果然車門一開,染著粉紅色頭發的侯迪蹦下來,還跟著一個戴眼鏡的男子。

“三朋,我就記得每年這個時候盛哥都會來這裏當望山猴,你說這麽多年他看出什麽來了?”侯迪說話又急又快,跟個炮仗似的。

戴眼鏡的彭朤不搭腔,靠在盛冬車邊裝柱子。

盛冬嘆口氣:“我看的什麽說出來嚇死你。你不在隱鋒做你的游戲開發,拉著三朋到處瞎竄什麽?怎麽?青晟倒閉了?”

侯迪蹦起來:“有你這麽做老板的嗎?天天指望自己的公司倒閉!你跑這裏游山玩水,把我和三朋扔公司做牛做馬,你還有人性嗎?”

“我沒有。”盛冬眼皮都沒抖一下,自己給自己扣一大口鍋。

“走吧,吃粵菜,我餓了。”彭朤走回侯迪的車,拉開車門坐進去。
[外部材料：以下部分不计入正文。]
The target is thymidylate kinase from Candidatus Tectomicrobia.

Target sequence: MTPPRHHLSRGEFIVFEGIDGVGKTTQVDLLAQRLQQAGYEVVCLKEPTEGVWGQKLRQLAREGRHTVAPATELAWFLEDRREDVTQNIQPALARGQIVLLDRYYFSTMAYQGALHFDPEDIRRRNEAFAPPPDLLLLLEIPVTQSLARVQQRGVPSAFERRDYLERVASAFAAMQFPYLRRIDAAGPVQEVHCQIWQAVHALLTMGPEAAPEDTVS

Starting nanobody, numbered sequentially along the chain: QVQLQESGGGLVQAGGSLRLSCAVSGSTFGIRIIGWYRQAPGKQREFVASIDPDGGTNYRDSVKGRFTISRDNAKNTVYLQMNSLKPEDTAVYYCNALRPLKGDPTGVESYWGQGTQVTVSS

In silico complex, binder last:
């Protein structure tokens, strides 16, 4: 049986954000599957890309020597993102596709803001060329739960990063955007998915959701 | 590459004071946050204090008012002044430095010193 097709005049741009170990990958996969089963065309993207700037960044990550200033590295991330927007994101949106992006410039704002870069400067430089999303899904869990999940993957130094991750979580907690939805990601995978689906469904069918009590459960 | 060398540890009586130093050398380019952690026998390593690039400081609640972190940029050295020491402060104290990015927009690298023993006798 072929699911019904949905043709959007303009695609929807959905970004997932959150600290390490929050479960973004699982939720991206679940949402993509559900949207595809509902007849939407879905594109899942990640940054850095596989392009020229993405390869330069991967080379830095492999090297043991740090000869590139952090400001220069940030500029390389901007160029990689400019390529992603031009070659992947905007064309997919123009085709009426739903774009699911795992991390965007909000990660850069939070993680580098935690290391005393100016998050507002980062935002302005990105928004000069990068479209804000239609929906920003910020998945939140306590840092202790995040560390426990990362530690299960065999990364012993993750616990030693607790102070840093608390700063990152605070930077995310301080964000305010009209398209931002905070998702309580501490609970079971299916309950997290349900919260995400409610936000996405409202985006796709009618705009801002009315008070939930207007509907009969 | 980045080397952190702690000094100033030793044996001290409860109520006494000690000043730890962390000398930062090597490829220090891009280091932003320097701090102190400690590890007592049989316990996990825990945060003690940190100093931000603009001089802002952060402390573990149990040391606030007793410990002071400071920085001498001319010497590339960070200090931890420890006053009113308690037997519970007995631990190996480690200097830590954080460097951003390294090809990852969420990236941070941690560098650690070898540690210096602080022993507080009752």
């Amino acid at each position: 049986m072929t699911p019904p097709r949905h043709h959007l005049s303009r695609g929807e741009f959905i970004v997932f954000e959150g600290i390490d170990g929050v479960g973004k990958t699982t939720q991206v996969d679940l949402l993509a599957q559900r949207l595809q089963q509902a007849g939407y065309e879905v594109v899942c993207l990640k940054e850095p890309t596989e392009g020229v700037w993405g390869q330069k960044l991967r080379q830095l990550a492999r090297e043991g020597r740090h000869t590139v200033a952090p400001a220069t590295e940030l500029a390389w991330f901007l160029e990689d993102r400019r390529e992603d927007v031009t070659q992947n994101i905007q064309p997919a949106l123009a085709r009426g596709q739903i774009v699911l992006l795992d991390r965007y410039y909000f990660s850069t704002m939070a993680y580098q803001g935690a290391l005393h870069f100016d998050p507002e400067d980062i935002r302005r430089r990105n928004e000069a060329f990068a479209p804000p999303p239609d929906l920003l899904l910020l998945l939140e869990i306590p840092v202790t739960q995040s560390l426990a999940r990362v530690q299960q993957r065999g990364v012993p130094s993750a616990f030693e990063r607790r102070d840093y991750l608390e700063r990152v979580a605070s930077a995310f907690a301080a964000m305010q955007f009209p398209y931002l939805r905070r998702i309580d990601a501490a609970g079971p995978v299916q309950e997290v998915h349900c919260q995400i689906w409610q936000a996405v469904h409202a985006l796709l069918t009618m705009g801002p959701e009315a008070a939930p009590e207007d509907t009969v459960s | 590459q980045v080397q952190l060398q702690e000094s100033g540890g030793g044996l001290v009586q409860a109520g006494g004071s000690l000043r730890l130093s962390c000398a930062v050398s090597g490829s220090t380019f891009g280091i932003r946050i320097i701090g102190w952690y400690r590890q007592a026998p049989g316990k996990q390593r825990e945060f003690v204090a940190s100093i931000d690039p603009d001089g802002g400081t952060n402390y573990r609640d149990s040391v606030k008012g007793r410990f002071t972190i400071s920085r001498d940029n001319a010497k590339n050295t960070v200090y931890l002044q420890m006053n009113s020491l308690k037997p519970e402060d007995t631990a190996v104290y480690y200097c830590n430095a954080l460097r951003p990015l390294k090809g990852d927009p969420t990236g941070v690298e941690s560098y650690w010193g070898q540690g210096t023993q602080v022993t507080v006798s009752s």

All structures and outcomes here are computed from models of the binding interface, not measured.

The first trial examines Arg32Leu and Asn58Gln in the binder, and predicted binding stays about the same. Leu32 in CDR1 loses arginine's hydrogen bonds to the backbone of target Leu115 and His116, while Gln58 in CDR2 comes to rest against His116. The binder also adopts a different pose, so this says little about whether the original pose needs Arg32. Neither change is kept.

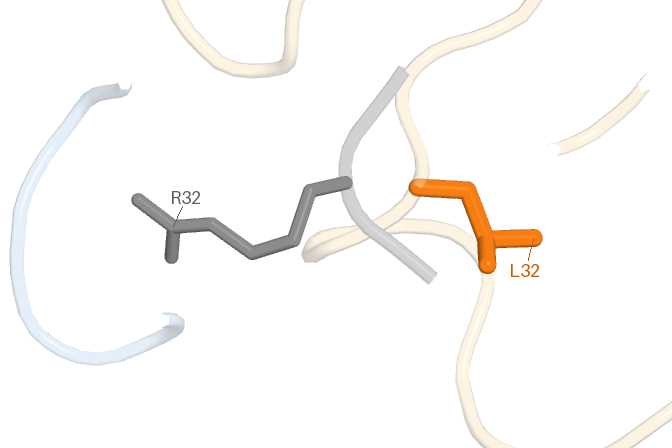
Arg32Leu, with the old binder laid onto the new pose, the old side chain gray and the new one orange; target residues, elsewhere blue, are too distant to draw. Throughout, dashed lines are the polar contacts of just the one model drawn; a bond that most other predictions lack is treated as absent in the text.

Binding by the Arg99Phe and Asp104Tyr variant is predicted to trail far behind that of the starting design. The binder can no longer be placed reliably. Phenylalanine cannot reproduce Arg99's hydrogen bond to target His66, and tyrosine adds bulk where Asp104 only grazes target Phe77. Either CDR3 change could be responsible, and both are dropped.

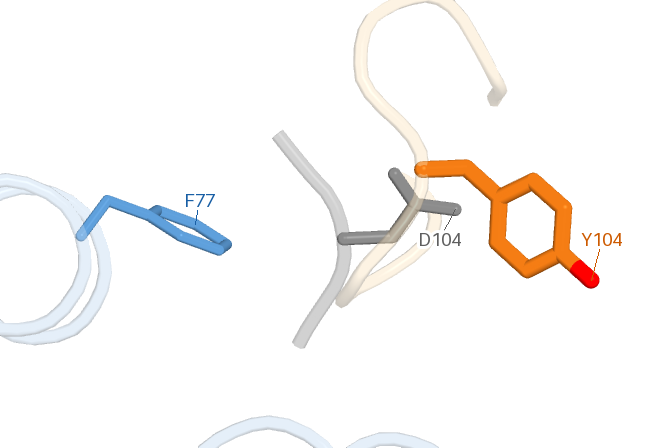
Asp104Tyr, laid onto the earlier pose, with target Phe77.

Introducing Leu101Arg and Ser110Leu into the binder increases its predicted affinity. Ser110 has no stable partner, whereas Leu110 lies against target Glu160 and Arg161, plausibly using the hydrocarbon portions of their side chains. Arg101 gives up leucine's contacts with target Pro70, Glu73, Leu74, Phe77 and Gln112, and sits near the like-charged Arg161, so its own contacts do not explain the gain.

見侯迪沒動,沖他努努嘴:“快點兒!”

侯迪扶額:“盛哥,你能從我這絢爛的外表看出我踏實鉆研技術的本質,讓我管著隱鋒游戲開發公司,我不奇怪,可你是怎麽從這麽一個悶葫蘆的外表看出他有縱橫娛樂圈的天賦的?偌大一個青晟娛樂公司交給他六年還沒有垮掉,簡直不可思議啊!”

盛冬藐視他:“快點當車夫去,小心三朋等急了,親自開車……”

“哎喲我去!”想起彭朤那近乎失明的視力,侯迪著急忙慌去開車了。